After dinner, a normal day will have me spending some time shifting from TV media to digital news media. Finally having some time on my hands, I am better able to focus on manipulating and reading texts. As with TV media though, for better or worse, I do have a roster of sources that I have come to trust and rely upon: Huffington Post, The Walrus, BBC, Regina Leader-Post (to a lesser extent)., the Athletic (for sports), and more.

—Sponsored Content—

It is here where I need to talk about my first real entanglements with fake news. Even while browsing what I consider to be trusted sources, like CNN, there is the potential to be exposed to “paid partner content”. Sponsored content is a very real thing, and honestly isn’t even new. In his article, John Pelle discusses the impetus behind sponsored content and puts it in his historical context. Sponsored “advertorials” at the turn of the 20th century… sponsored radio content … TV infomercials … money has always been a major driver behind the content we see, and it’s important we take that into account when we are browsing news outlets we consider to be trusted. They are as susceptible to financial pressures as anybody else.


This is the time of day where I usually take some time to exchange texts with some family and a few friends. Since moving to Saskatchewan, and leaving most of my family behind in Ontario, this has become a cherished part of the day. I especially enjoy exchanged with my father, who also makes efforts to be aware of comings and going politically. We both have preconceptions that tend to have us viewing things from slightly different vantage points.

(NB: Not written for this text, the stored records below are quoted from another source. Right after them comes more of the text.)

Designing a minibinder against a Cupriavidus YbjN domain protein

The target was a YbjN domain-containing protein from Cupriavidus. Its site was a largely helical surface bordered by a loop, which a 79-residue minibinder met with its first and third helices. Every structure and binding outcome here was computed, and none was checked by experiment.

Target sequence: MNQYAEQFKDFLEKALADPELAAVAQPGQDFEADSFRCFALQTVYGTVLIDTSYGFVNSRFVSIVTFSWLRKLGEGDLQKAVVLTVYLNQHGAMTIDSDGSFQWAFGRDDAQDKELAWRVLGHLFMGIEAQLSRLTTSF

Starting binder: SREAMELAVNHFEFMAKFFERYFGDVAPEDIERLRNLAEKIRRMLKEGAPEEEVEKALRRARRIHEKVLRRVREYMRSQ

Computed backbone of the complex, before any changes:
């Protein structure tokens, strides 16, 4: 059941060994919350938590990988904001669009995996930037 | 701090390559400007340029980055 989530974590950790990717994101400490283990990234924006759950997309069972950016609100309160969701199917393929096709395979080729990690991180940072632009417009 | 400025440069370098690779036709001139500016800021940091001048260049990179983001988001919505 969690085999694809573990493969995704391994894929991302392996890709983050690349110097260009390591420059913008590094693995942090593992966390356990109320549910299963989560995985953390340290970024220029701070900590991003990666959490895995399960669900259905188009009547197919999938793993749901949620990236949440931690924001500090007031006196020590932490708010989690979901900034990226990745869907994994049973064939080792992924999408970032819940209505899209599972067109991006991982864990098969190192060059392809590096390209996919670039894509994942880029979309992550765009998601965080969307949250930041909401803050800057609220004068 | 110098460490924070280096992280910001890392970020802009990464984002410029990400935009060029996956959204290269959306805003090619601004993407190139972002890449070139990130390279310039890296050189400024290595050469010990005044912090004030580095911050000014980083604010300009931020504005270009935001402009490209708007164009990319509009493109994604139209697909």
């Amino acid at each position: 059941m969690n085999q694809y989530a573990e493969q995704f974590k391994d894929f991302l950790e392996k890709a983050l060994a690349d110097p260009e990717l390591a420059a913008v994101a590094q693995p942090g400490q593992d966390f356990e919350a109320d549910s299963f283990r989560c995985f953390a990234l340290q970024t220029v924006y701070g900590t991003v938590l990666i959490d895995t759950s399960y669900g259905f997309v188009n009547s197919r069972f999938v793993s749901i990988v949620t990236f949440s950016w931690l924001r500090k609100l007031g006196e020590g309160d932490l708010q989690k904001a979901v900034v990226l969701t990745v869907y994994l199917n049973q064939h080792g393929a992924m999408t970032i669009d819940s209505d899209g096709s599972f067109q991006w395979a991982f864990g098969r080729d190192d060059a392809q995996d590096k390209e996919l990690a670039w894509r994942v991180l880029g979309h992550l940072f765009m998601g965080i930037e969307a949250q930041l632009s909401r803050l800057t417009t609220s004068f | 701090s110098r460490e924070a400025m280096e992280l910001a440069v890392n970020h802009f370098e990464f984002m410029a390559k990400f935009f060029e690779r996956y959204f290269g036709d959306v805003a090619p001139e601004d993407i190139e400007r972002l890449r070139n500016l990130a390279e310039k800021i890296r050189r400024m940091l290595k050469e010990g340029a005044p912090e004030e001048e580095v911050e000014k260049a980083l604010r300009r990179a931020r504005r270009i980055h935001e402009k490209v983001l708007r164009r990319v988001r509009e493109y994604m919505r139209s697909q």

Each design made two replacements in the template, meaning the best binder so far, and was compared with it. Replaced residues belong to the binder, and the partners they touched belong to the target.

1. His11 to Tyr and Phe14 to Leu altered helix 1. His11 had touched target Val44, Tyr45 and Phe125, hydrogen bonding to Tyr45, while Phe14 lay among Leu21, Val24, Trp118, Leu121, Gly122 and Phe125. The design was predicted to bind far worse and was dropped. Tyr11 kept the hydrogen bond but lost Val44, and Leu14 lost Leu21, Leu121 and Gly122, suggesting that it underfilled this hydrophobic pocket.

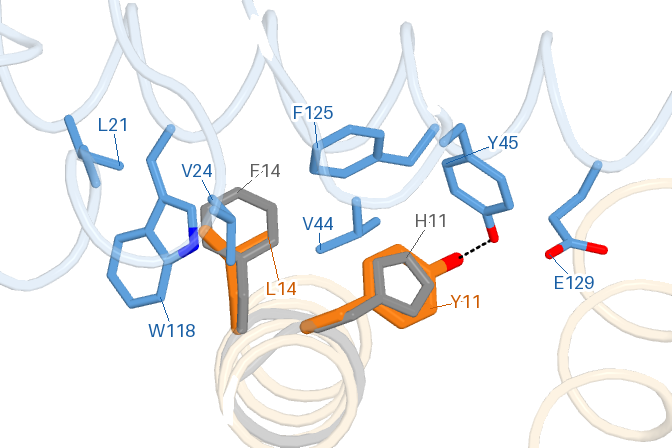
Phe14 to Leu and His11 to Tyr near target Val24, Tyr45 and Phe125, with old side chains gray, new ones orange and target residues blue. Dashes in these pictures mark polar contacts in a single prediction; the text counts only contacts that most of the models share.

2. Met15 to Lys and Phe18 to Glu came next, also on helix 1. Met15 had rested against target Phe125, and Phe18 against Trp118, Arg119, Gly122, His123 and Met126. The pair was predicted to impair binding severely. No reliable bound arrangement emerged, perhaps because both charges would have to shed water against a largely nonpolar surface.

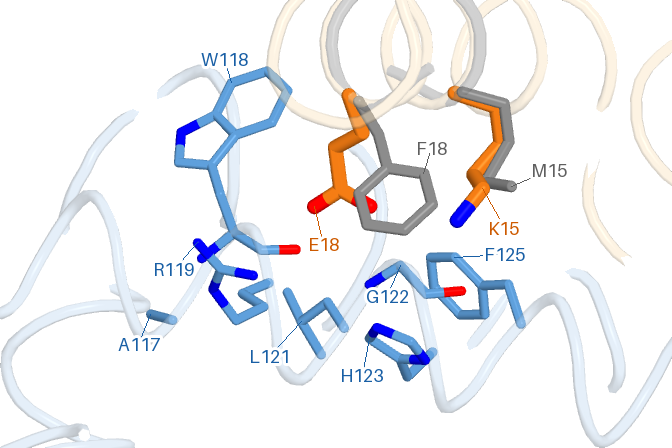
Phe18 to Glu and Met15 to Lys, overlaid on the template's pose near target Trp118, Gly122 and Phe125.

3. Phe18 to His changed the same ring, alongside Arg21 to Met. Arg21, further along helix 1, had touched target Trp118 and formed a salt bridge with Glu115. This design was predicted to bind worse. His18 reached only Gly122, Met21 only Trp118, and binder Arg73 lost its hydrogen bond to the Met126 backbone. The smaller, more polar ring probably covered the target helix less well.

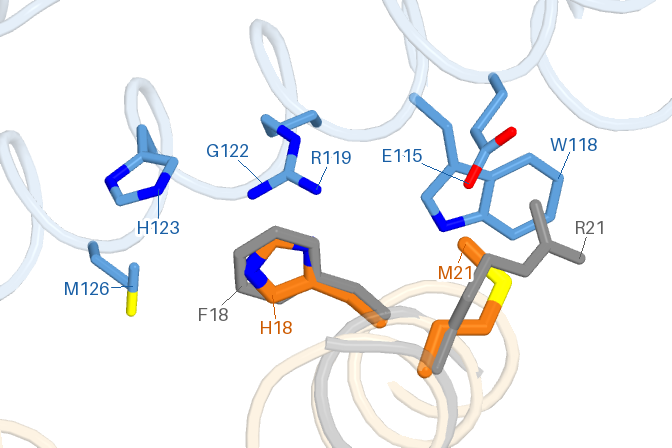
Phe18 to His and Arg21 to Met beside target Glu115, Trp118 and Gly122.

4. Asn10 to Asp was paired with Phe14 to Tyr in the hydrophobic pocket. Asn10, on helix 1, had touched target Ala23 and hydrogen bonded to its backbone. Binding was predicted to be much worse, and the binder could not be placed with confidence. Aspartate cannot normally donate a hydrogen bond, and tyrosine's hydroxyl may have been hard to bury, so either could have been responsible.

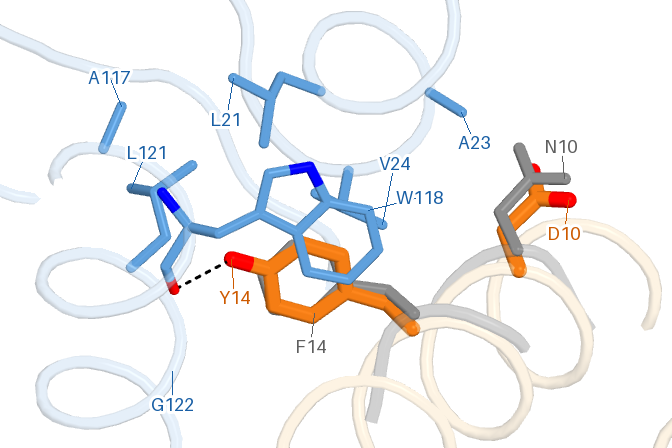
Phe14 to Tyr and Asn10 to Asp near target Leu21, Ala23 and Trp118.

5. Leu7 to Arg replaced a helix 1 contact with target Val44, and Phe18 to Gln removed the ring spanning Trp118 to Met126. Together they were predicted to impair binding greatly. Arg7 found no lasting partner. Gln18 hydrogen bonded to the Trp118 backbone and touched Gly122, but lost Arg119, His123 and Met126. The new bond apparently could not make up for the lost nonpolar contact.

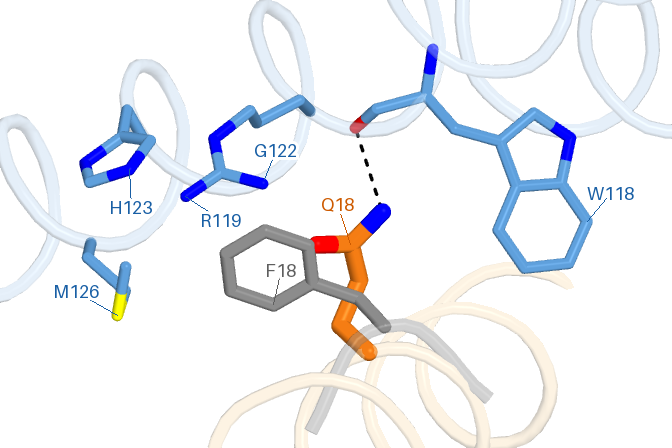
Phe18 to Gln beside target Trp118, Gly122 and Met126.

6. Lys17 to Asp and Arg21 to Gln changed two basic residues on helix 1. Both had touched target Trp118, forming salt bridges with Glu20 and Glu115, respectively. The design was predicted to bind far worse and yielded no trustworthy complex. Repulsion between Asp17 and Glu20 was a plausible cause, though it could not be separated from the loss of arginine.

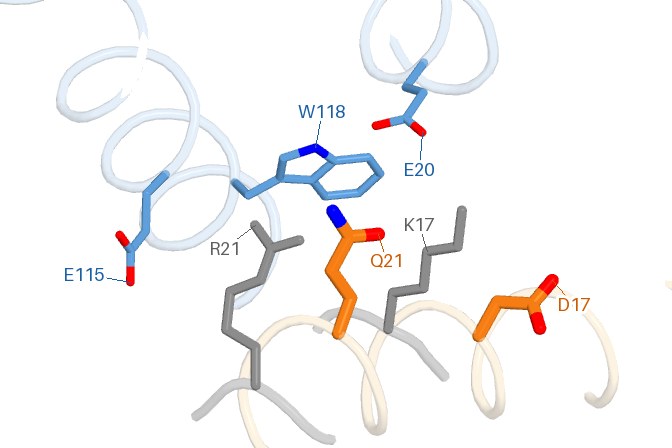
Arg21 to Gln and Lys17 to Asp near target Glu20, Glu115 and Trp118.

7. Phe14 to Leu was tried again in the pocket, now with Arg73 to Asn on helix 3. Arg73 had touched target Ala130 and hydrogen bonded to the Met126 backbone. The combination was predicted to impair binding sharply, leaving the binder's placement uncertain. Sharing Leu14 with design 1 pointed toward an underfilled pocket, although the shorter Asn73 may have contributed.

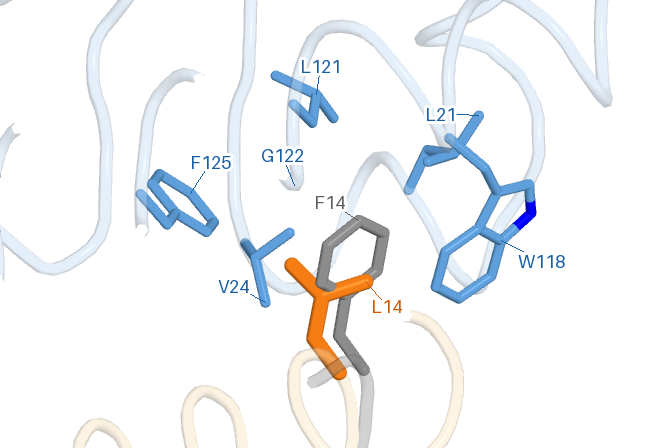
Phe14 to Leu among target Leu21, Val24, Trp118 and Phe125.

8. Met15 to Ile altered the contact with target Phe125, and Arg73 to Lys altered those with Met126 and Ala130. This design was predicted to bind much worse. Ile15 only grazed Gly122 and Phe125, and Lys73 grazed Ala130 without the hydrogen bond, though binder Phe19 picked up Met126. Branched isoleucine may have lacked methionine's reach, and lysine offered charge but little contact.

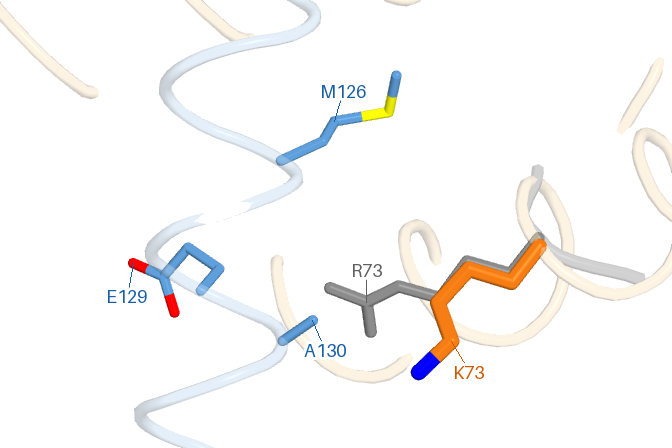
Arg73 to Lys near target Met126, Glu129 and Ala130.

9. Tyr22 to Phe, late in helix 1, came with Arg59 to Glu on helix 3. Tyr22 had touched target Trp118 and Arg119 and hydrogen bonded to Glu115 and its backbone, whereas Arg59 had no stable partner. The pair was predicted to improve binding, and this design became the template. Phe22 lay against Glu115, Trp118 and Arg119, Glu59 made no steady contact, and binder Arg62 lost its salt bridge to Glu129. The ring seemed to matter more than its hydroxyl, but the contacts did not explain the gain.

There is an element of my routine that sparked from my move to Saskatchewan. Over my first summer here, my wife and I did a fair bit of driving to explore the very different, and uniquely beautiful landscapes of southern Saskatchewan. It was during these drives that I discovered John Gormley. For a time, I was flabbergasted that a show like his could be carried on what I see as mainstream media in Saskatchewan. I think it’s fair to say that his views fall predictably to one side of our political spectrum.

Over time, I have actually begun to enjoy listening to his show. I do this partly for entertainment, I do find myself sometimes laughing with what I hear from callers to his show. But if this was the only reason I did this, I would’ve stopped by now.

—Confirmation Bias—

I have unexpectedly found value in making the effort (and believe me, it takes an effort for me) to tune into his show from time to time. It exposes me to what people on the other side of the political divide are saying and perceiving things. I have found it a worthwhile exercise for myself to listen to how individuals are interpreting the same events so very differently from me.

Yes, I often find the chasm uncross-able. To the point of frustration , actually. The things I hear, especially on issues that touch me emotionally, can induce extreme frustration. But, on the whole, this has turned into a deliberate strategy to keep myself informed on the most heated political and social issues of of the day. There is more than enough media out there for me to  cherry pick what I want to read and confirm all my own biases and preconceptions without breaking a sweat.

At the very least, I need to take strides to see what other people are saying, and the John Gormley show is as good a place as any for me!